I've decided that I'm not going to worry about my lack of grammatical knowledge or my tendency to ramble on or bounce around randomly.  That is the way I think, after all.  I'm just going to write what's on my mind and in my heart and put it out there.  My prayer is that God will take my imperfect words and use them for His glory, whether that means blessing me through the creative release of writing or blessing anyone who may choose to read my words.  I don't feel "good enough" to write publically.  There, I've said it.  But the beauty of knowing who I am in Christ is that I don't have to be good enough.  In fact, I never will be good enough and neither will anyone else.  But He is and He loves me.  And you.  And that is enough. 

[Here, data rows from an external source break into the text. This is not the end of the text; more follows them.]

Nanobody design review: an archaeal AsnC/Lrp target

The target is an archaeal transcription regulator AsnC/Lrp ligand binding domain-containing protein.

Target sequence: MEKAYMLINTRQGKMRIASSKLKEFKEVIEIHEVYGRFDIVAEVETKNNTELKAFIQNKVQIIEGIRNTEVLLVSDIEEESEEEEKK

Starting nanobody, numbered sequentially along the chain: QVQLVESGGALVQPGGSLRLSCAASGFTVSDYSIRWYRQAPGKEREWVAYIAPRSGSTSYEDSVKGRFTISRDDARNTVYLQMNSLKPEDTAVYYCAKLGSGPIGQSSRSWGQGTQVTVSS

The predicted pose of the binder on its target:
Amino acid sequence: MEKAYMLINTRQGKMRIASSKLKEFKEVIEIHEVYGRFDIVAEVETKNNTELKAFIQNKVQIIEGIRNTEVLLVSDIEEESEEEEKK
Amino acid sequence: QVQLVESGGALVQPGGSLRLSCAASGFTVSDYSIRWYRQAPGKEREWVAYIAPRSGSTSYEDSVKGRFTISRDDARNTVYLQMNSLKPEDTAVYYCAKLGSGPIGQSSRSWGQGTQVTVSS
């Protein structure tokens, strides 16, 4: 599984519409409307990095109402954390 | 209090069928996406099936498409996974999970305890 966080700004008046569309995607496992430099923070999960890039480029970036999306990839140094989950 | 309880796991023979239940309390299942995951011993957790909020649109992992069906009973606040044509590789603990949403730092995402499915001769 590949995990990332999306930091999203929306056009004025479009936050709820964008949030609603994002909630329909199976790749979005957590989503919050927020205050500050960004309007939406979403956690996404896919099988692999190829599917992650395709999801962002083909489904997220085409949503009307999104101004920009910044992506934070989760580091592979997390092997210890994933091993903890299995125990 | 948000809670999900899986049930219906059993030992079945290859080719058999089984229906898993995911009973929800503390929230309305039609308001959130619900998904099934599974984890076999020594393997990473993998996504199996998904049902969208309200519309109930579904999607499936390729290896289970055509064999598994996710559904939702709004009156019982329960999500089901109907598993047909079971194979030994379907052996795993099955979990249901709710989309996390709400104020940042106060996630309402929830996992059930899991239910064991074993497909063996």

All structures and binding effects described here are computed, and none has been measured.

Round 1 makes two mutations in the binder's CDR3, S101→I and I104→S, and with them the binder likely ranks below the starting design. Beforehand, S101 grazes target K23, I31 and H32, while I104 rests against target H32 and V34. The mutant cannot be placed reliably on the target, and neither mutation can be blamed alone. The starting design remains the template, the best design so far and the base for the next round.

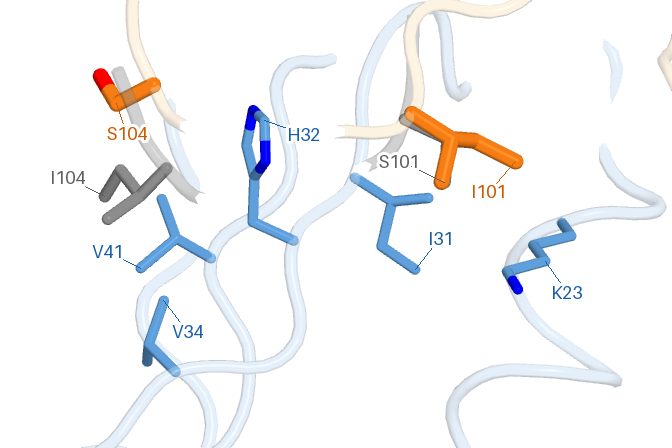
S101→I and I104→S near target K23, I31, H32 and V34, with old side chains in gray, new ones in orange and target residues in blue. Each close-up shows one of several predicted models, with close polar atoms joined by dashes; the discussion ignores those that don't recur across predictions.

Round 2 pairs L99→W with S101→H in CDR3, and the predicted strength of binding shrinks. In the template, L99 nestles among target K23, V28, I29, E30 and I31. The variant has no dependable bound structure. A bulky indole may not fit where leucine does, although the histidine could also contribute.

I hope you have a wonderful day.  I certainly am.  My day-long headache from yesterday is gone.  It's 72 degrees and cloudy with a gentle, cool breeze floating through my open windows.  A bit about me -- I love cloudy, rainy days -- I'm strange that way (don't worry - I also love sunny days).  I'm meeting some friends for lunch at Cafe Chocolate (the name says it all).  I'll wrap things up by taking my son and his best friend swimming at a wonderful indoor pool near our home.  I'm going to enjoy every moment of this day and tomorrow I'll go for my biopsy and await the results.  Hopefully by the end of the week I'll know what the coming months hold but for now I'll rest safely in His arms.